# Prompt
Go through the lines below and copy each one that holds the string "Might".

[Opening Task data section]

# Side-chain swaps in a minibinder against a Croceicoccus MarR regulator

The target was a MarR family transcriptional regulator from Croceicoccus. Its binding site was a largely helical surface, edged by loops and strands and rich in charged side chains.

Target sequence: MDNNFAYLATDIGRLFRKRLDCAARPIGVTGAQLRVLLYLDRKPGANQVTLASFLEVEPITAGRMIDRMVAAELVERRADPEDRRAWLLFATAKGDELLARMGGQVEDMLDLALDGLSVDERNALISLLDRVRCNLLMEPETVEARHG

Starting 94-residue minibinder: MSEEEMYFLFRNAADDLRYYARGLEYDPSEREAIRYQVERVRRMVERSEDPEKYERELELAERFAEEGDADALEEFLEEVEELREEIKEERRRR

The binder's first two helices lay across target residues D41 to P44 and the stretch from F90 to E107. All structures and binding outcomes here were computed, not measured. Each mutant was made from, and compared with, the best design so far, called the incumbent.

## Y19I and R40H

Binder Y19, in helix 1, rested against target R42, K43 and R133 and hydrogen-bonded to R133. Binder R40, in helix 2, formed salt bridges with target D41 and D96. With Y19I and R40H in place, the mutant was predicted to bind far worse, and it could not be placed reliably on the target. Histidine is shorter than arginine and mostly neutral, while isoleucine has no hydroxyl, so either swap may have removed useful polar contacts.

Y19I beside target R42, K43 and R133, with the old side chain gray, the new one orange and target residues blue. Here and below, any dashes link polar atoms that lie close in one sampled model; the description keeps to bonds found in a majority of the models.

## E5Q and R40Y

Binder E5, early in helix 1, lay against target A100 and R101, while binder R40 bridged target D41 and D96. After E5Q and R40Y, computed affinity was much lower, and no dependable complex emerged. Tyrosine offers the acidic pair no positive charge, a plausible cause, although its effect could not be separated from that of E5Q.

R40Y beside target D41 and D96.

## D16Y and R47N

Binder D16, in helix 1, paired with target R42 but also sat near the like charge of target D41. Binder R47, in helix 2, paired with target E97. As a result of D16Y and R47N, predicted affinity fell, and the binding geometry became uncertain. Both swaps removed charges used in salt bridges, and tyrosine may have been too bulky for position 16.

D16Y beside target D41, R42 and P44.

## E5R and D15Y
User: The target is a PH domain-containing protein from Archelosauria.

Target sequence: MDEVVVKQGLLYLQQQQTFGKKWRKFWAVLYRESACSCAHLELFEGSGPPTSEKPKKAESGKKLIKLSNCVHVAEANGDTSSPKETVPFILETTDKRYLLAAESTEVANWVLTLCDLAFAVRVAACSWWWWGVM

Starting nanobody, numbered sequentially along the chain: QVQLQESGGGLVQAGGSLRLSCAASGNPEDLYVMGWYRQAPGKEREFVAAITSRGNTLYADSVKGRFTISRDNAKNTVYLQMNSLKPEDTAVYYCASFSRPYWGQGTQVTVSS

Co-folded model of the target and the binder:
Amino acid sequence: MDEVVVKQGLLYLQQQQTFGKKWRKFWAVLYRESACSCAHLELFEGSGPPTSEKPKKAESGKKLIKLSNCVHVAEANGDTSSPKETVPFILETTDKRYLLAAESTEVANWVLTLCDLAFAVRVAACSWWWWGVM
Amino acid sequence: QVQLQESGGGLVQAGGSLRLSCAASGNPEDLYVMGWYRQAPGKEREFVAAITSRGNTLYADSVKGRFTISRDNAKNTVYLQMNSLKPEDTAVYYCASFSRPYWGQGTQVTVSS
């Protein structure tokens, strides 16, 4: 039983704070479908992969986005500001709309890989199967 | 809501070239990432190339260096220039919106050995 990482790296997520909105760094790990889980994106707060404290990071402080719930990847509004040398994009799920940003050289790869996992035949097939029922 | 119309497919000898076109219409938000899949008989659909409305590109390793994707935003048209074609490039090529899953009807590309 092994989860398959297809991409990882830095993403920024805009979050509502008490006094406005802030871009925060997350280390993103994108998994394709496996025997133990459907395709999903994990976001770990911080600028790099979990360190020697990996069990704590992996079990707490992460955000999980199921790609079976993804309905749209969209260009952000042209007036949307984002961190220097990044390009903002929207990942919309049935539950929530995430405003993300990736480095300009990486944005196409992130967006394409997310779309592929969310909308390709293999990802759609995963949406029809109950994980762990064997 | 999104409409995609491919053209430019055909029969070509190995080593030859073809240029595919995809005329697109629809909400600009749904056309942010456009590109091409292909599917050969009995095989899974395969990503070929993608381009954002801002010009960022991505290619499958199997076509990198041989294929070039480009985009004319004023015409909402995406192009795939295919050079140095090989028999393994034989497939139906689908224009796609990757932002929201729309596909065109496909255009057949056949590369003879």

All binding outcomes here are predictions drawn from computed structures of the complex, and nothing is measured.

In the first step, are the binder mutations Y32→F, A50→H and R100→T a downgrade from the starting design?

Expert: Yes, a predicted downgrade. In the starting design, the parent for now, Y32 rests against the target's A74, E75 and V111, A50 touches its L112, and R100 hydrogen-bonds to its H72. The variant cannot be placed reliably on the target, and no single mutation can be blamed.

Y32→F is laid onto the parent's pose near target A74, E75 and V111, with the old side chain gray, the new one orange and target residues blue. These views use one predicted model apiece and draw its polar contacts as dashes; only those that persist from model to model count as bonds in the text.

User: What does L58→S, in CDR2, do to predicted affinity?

[Closing Task data section]
[Opening Task data section]

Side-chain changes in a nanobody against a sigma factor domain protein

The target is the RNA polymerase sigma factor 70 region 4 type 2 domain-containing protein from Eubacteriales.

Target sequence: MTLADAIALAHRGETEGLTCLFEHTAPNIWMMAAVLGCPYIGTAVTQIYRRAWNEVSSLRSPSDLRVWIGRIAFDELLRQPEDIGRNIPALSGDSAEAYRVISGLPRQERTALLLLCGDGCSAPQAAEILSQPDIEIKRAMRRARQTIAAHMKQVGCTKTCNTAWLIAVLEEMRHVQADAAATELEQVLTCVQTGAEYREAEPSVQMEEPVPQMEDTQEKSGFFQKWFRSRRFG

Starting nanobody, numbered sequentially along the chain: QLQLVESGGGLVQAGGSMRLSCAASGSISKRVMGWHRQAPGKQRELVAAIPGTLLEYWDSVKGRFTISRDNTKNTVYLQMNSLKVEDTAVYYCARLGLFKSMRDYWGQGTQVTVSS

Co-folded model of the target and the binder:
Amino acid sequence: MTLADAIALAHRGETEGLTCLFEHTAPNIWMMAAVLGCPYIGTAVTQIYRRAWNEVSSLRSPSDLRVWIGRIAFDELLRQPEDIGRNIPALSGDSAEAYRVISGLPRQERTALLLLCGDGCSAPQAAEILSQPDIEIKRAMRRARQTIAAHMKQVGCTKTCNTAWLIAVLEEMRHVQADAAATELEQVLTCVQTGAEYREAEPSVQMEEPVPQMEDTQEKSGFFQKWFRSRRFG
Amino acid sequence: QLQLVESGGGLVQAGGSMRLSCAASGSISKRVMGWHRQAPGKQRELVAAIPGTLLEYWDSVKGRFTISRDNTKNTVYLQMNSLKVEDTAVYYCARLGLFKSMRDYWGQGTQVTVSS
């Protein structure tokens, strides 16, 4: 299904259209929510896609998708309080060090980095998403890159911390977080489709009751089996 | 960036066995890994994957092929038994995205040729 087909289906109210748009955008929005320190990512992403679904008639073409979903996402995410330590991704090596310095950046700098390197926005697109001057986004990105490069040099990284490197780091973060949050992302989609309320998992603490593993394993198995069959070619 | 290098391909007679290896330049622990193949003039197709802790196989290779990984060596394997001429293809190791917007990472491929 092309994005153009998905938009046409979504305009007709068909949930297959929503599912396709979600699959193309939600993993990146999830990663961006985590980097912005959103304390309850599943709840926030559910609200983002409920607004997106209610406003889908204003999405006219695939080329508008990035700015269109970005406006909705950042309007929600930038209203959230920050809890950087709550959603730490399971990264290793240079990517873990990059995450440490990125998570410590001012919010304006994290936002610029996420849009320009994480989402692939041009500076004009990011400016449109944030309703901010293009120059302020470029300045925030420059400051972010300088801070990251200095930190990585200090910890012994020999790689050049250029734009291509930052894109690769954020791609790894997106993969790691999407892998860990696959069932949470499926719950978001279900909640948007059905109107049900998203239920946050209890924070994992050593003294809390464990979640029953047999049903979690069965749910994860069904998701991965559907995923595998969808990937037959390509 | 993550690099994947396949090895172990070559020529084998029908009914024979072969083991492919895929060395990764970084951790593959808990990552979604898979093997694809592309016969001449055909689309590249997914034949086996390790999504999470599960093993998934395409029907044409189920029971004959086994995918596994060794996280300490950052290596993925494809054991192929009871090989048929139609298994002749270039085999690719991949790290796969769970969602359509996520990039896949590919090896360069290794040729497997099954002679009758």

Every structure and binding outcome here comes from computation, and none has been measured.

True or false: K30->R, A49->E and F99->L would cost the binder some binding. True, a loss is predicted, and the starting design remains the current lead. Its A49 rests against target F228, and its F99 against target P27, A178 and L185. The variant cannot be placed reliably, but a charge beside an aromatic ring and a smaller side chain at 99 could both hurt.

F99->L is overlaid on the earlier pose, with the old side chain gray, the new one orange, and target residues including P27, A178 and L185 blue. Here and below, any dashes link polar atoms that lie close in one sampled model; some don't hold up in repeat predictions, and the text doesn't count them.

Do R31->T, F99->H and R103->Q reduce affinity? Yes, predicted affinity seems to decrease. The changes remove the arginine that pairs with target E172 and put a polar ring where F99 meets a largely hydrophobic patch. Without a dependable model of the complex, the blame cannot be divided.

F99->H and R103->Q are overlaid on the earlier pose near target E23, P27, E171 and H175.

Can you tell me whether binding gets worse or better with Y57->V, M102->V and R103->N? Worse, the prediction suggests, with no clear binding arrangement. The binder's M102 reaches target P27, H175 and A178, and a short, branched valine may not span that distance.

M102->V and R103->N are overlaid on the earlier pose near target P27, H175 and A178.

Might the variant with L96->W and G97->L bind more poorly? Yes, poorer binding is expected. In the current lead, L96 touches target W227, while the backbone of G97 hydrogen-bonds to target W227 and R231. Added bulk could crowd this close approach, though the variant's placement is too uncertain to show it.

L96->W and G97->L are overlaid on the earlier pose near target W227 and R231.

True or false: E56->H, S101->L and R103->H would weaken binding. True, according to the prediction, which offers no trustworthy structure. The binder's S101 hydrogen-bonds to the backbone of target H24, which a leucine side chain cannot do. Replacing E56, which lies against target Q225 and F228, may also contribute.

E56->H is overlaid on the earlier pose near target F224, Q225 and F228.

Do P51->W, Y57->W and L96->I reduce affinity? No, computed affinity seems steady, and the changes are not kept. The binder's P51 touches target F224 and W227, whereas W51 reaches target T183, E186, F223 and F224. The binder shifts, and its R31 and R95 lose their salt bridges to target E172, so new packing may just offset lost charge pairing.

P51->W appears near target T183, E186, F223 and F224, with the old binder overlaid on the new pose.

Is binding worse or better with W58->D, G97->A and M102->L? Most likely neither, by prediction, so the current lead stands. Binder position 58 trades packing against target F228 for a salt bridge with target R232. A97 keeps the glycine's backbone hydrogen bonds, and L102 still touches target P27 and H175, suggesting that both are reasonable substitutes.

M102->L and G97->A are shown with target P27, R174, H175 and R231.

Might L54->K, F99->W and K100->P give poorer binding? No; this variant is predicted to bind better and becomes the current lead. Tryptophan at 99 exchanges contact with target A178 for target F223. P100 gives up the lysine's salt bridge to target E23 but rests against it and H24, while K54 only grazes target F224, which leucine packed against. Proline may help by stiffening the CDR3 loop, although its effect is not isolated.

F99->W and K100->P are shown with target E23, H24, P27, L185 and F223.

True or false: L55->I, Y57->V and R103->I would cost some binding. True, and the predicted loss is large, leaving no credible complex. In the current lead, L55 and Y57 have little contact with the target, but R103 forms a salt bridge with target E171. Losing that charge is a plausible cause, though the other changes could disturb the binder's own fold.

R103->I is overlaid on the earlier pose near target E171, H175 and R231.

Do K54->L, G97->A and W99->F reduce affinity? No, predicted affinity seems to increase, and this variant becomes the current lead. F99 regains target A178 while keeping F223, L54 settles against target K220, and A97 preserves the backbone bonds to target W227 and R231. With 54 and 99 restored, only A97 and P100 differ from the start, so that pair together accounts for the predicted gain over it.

[Closing Task data section]

# Task response
Might the variant with L96->W and G97->L bind more poorly? Yes, poorer binding is expected. In the current lead, L96 touches target W227, while the backbone of G97 hydrogen-bonds to target W227 and R231. Added bulk could crowd this close approach, though the variant's placement is too uncertain to show it.
Might L54->K, F99->W and K100->P give poorer binding? No; this variant is predicted to bind better and becomes the current lead. Tryptophan at 99 exchanges contact with target A178 for target F223. P100 gives up the lysine's salt bridge to target E23 but rests against it and H24, while K54 only grazes target F224, which leucine packed against. Proline may help by stiffening the CDR3 loop, although its effect is not isolated.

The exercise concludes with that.